A) Conversion into Fmoc-protected amino acids. B) Synthesis of phenyl bioisosteric amino acids. C) Stereoselective synthesis of amino acids. D) Benzyl-substituted amino acids from benzyl bromide. a. 1 mmol scale. See Supporting Information for details. Fmoc=fluor-enylmethyloxycarbonyl; F-TEDA=Selectfluor.

Additionally, F-labeling studies were successfully performed giving 56 and 58 (Scheme 2B).^[17–19,21] Optically pure β-AAs afforded diastereomerically-pure α-AAs (59–62, Scheme 2C), with no evidence to suggest erosion of the now-γ chiral center, regardless of auxiliary configuration. The reaction does suffer some limitations, most notably, recalcitrance towards benzyl addition. However, α-benzylated products (63–66) can still be accessed from the corresponding benzyl bromide (Scheme 2D), though under a slightly modified set of conditions; note that in contrast to all other reported substrates, this palliative approach proceeds through a two-electron mechani sm.^[22] Though a generally adequate workaround, a decline in dr was observed in the case of meta-substituted benzyl substrates. Additionally, β-ketoacids were found to be entirely ineffectual in the given reaction. The most glaring restriction, perhaps, is the cost of the enantiopure mesitylsulfinamide. On scale up, cost may be mitigated by chiral resolution of racemic mesitylsulfinamide (see Supporting Information for details).^[23]

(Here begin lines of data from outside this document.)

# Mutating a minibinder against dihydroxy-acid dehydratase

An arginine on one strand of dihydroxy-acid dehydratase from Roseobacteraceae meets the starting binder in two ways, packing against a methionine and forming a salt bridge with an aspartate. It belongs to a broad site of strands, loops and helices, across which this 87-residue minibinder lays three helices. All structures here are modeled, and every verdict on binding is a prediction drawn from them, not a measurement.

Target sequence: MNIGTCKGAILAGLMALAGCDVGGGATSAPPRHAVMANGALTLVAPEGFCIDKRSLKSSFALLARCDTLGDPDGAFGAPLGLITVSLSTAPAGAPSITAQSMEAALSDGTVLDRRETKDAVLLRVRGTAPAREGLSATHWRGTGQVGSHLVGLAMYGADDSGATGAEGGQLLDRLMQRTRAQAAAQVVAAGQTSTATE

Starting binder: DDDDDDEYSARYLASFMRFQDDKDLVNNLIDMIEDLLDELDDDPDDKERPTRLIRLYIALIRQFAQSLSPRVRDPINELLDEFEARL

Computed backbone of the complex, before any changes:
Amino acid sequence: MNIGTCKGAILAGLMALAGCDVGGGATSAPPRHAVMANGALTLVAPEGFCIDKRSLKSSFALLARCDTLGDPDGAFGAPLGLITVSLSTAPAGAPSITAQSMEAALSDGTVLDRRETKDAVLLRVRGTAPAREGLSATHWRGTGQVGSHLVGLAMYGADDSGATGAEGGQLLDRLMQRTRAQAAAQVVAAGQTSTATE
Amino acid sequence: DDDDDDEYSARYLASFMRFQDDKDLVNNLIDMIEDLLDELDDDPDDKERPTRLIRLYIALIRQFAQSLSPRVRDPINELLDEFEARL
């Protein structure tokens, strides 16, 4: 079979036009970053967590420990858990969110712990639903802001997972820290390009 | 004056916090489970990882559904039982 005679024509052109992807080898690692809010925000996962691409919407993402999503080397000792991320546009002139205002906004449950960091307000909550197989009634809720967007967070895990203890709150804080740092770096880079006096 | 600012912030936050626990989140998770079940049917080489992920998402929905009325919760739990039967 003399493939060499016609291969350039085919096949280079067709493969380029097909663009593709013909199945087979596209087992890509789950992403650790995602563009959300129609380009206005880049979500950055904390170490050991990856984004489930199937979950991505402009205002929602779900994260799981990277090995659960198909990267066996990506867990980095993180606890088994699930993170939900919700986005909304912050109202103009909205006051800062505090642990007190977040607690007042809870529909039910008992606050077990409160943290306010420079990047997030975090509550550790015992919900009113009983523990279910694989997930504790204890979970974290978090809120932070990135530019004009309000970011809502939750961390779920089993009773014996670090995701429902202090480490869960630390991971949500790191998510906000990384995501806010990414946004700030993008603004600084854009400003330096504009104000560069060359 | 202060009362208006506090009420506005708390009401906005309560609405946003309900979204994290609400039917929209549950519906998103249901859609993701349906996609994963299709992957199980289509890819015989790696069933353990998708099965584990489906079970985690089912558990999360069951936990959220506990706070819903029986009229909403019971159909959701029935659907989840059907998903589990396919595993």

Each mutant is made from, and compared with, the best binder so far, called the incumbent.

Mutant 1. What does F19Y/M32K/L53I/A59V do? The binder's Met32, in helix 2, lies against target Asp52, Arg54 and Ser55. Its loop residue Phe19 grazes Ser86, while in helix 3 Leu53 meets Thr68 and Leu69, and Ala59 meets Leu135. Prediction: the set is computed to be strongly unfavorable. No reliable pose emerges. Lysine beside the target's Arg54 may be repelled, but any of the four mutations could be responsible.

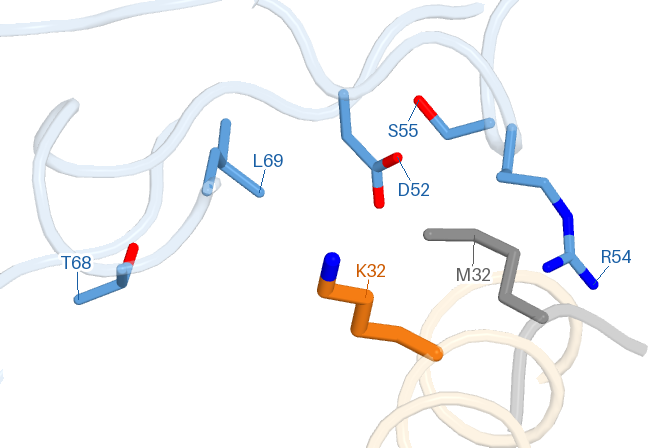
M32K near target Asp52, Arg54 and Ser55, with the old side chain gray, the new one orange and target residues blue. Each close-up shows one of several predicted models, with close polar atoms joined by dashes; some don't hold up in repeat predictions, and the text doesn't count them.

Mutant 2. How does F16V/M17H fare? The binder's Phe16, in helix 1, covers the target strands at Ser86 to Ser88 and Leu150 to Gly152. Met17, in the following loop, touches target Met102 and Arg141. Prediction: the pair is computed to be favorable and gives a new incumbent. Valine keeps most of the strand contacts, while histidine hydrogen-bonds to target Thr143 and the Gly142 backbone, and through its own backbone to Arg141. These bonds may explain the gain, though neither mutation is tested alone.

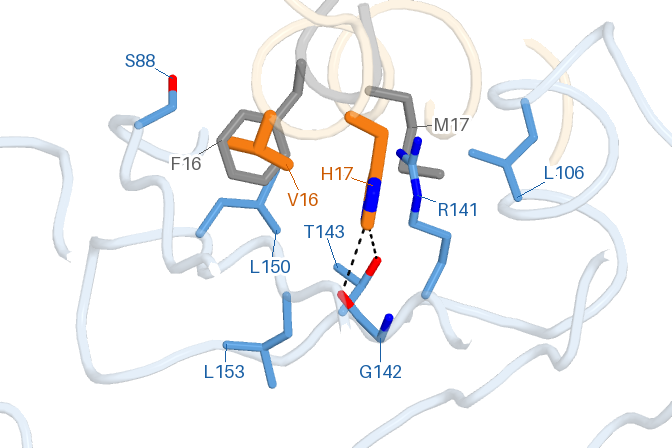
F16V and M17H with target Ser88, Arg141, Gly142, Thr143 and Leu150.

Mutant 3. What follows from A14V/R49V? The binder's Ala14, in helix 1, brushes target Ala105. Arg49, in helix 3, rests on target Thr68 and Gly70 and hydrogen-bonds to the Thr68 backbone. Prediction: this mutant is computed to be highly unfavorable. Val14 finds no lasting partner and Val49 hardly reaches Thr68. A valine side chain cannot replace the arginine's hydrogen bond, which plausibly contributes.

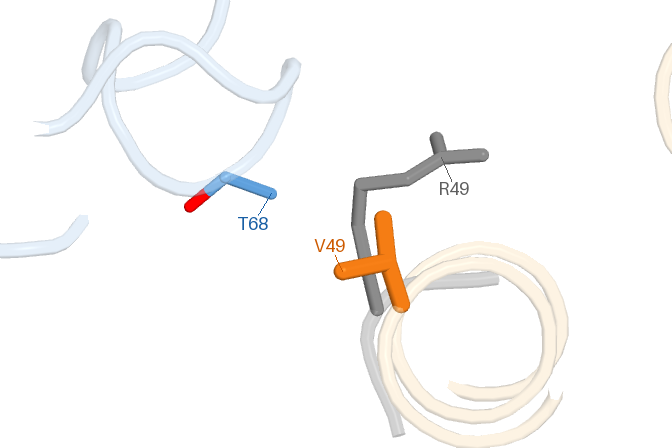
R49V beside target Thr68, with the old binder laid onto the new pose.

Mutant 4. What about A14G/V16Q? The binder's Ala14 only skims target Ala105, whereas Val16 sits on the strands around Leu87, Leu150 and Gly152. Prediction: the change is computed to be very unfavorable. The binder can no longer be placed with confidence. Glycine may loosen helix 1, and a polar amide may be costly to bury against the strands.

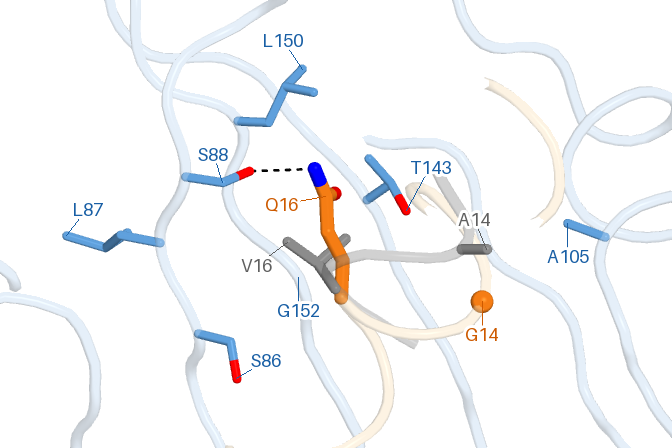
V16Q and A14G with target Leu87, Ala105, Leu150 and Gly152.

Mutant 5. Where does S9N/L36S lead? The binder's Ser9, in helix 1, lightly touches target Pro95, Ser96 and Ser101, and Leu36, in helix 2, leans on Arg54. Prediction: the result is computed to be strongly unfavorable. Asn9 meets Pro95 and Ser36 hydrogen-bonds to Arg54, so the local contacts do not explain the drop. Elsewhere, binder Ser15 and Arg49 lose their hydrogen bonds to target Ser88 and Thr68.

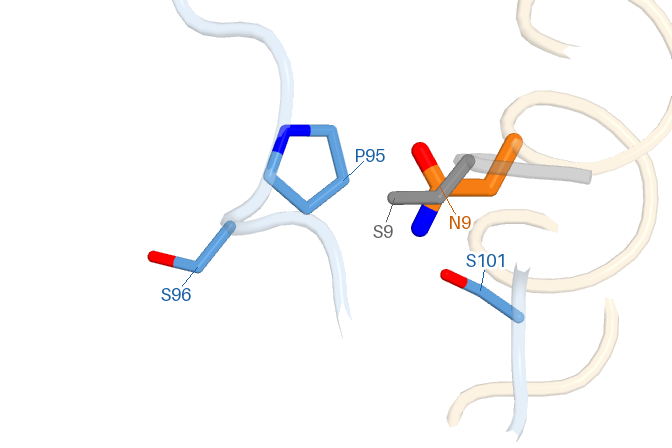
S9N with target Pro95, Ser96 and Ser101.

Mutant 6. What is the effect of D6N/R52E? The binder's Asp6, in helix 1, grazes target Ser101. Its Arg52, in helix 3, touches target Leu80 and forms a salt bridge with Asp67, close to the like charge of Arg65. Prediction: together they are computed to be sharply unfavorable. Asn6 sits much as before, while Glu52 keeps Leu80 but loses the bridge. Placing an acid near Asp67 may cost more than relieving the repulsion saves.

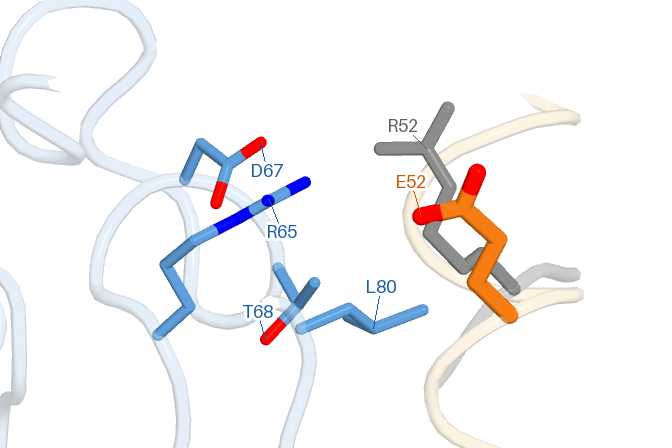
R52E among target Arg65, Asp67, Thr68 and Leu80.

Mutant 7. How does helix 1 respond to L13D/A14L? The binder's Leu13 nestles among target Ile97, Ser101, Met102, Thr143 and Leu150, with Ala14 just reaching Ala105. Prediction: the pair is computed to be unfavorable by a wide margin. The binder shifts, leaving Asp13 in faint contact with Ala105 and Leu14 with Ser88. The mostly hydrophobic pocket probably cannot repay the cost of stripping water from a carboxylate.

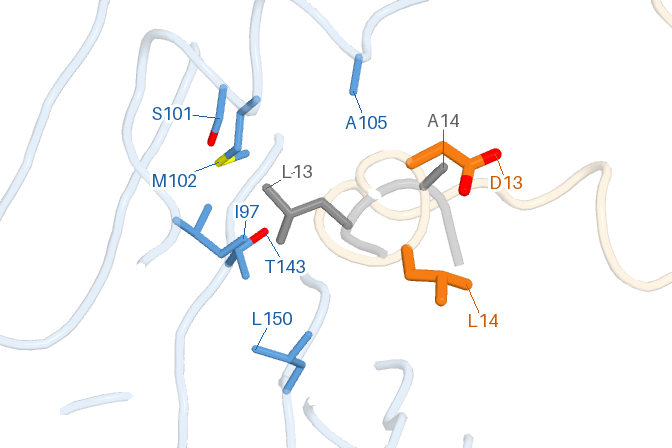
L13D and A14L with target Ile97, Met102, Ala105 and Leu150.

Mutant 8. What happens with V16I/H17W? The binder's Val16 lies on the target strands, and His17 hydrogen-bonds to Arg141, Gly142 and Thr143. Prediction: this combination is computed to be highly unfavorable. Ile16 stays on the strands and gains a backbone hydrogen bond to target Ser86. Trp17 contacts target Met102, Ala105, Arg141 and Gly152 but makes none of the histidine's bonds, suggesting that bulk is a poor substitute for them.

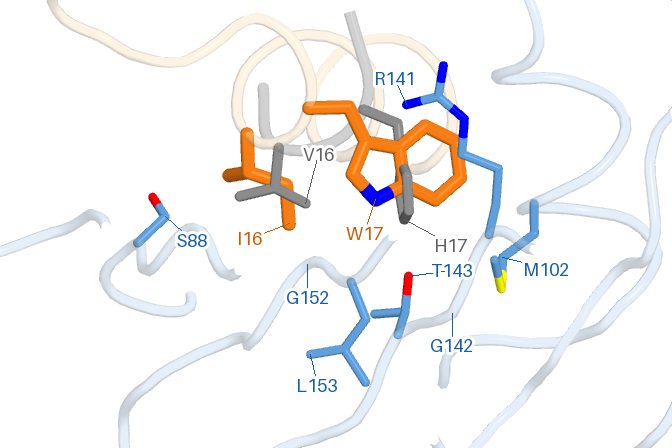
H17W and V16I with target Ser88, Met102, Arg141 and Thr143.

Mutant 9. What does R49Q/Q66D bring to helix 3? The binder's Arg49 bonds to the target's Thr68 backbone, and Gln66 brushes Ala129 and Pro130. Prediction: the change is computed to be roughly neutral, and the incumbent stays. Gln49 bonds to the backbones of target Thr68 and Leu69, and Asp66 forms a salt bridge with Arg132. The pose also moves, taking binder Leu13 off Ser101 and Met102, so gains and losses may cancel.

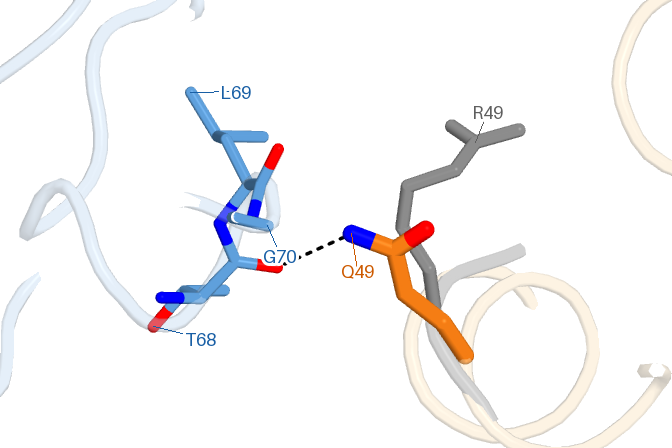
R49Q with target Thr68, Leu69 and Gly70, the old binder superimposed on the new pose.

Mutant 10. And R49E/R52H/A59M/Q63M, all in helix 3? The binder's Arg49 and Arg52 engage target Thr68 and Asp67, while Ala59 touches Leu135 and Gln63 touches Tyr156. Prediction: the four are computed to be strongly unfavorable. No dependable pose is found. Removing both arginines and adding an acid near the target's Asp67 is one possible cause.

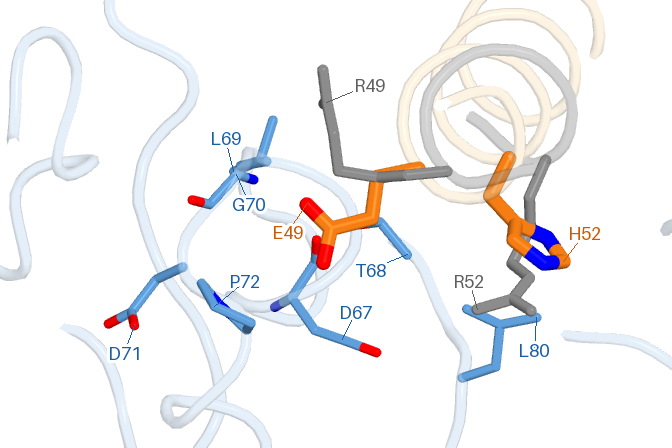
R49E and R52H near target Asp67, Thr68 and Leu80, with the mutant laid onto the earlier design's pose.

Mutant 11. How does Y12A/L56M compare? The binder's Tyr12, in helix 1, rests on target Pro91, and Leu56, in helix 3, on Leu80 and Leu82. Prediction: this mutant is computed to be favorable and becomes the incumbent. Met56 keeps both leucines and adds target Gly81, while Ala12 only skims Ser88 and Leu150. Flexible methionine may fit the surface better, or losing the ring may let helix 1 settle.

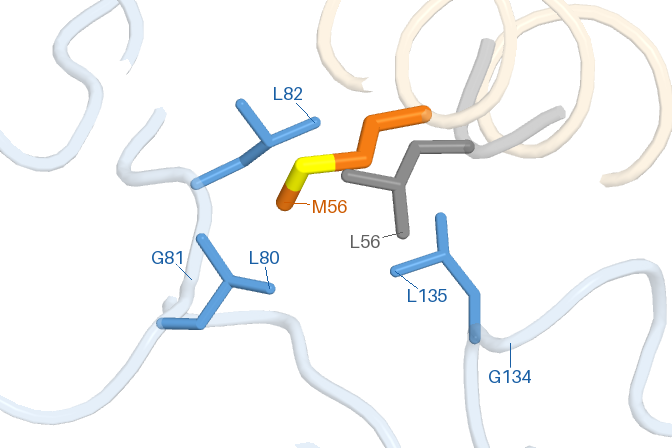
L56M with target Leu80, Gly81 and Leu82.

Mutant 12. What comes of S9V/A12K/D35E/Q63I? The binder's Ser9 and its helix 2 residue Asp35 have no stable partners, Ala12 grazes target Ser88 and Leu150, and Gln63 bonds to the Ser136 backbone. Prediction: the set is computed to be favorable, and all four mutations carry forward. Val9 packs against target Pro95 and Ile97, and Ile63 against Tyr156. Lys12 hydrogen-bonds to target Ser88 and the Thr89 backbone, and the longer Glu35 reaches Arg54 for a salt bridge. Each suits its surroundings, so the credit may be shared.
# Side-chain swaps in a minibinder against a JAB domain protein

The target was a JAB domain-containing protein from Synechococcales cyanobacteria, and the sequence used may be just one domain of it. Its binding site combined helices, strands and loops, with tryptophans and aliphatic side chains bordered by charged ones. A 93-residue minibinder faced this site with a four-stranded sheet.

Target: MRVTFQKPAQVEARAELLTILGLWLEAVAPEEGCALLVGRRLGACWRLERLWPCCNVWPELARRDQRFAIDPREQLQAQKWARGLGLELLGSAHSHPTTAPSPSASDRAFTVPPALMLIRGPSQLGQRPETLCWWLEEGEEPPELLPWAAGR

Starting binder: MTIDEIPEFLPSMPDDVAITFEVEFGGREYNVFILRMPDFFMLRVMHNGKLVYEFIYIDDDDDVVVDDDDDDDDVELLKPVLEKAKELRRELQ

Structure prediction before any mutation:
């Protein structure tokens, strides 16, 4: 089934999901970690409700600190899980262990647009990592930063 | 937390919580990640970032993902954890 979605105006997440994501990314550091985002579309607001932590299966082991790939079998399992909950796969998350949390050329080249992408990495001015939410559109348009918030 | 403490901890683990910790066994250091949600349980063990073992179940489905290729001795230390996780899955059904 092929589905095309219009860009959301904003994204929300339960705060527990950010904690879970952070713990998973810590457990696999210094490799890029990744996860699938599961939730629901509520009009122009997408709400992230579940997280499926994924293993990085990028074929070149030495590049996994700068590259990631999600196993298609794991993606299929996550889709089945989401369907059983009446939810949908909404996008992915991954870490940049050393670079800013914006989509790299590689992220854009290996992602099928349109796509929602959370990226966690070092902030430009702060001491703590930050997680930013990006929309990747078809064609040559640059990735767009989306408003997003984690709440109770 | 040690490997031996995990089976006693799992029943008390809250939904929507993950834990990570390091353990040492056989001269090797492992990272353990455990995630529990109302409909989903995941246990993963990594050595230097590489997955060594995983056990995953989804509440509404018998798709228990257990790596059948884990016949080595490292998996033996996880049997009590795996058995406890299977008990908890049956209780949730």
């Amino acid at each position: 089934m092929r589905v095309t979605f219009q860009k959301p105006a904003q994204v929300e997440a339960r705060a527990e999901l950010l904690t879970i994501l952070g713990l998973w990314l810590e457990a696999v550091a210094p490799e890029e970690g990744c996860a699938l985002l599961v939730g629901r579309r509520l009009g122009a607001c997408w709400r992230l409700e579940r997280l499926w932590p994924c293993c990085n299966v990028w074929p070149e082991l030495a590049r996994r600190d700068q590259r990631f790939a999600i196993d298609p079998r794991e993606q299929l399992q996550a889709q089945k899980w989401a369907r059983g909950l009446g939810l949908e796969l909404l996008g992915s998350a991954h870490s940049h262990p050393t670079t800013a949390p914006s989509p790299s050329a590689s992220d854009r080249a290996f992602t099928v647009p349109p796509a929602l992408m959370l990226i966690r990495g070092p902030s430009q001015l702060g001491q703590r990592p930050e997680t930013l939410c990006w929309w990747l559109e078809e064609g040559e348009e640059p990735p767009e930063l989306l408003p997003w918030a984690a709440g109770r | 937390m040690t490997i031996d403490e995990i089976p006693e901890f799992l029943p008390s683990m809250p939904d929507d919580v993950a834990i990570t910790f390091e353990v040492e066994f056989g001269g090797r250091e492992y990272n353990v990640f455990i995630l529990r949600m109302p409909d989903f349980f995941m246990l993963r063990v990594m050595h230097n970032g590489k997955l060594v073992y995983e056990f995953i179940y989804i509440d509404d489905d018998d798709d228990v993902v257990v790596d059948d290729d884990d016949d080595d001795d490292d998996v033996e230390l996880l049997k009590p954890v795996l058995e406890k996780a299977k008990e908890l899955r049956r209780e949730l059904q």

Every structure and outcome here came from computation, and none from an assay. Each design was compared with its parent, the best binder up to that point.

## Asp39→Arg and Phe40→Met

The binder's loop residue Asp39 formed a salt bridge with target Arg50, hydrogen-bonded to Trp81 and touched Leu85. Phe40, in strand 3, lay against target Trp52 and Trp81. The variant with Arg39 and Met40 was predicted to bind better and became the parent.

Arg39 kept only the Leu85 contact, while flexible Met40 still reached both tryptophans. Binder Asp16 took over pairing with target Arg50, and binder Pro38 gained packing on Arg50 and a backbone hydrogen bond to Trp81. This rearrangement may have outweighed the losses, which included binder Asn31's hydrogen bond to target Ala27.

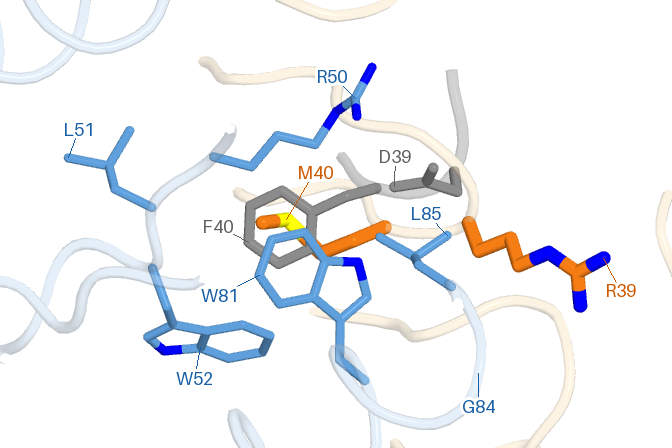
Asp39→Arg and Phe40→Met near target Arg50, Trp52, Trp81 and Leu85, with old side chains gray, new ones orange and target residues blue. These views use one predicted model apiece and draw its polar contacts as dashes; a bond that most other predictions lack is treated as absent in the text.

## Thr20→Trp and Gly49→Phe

To assess the applicability of this method to medicinal chemistry, 30 reactions were conducted in parallel library synthesis (Scheme 3).^[24] Judicious selection of the carboxylic acid radical surrogates focused largely on structural diversity, with an emphasis on those unavailable as the corresponding alkyl bromides or aldehydes required for conventional amino ester synthesis. Among the collection were aromatic and aliphatic heterocycles, including pyridines (89), pyrazoles (92), pyrrolidones (97), oxetanes (93), and tetrahydropyrans (94);all of which are considered privileged medicinal scaffolds.^[25] The parallel sequence was conducted on a 100 μmol scale as a two-pot procedure: in situ generation of the TCNHPI-ester and imine addition followed by sulfinamide cleavage provided the unprotected α-amino esters. All reagents, with the exception of zinc, were added as stock solutions to facilitate parallel execution. HPLC analysis indicated that 29 of the 30 substrates successfully underwent the two-pot sequence, while 25 provided sufficient material after isolation (>1.0 mg) for submission to standard bioactivity assays. The molecular weights (<250 Da), hydrogen-bond-donor count (<3), and partition coefficients (cLogP< 3.1) of the product α-amino esters are particularly well-suited for fragment-based drug discovery (FBDD),^[26] as are the amine and ester functional handles.

Scheme 3.

A 30 compound array asymmetric synthesis of unnatural amino acids. DMAP=4-dimethylaminopyridine.

Unique among the methods available for α-AA synthesis, the modular approach described herein represents a significant departure from the two-electron mechanisms so often prescribed in the literature. This radical-based strategy relies instead on the convergent unification of feedstock carboxylic acids and a chiral glyoxylate-derived fragment, which could vastly expand AA chemical space accessible by library synthesis. Customizable by design, the simplicity and efficiency of this procedure should resonate with medicinal chemists requiring rapid access to complex, enantiopure α-AAs.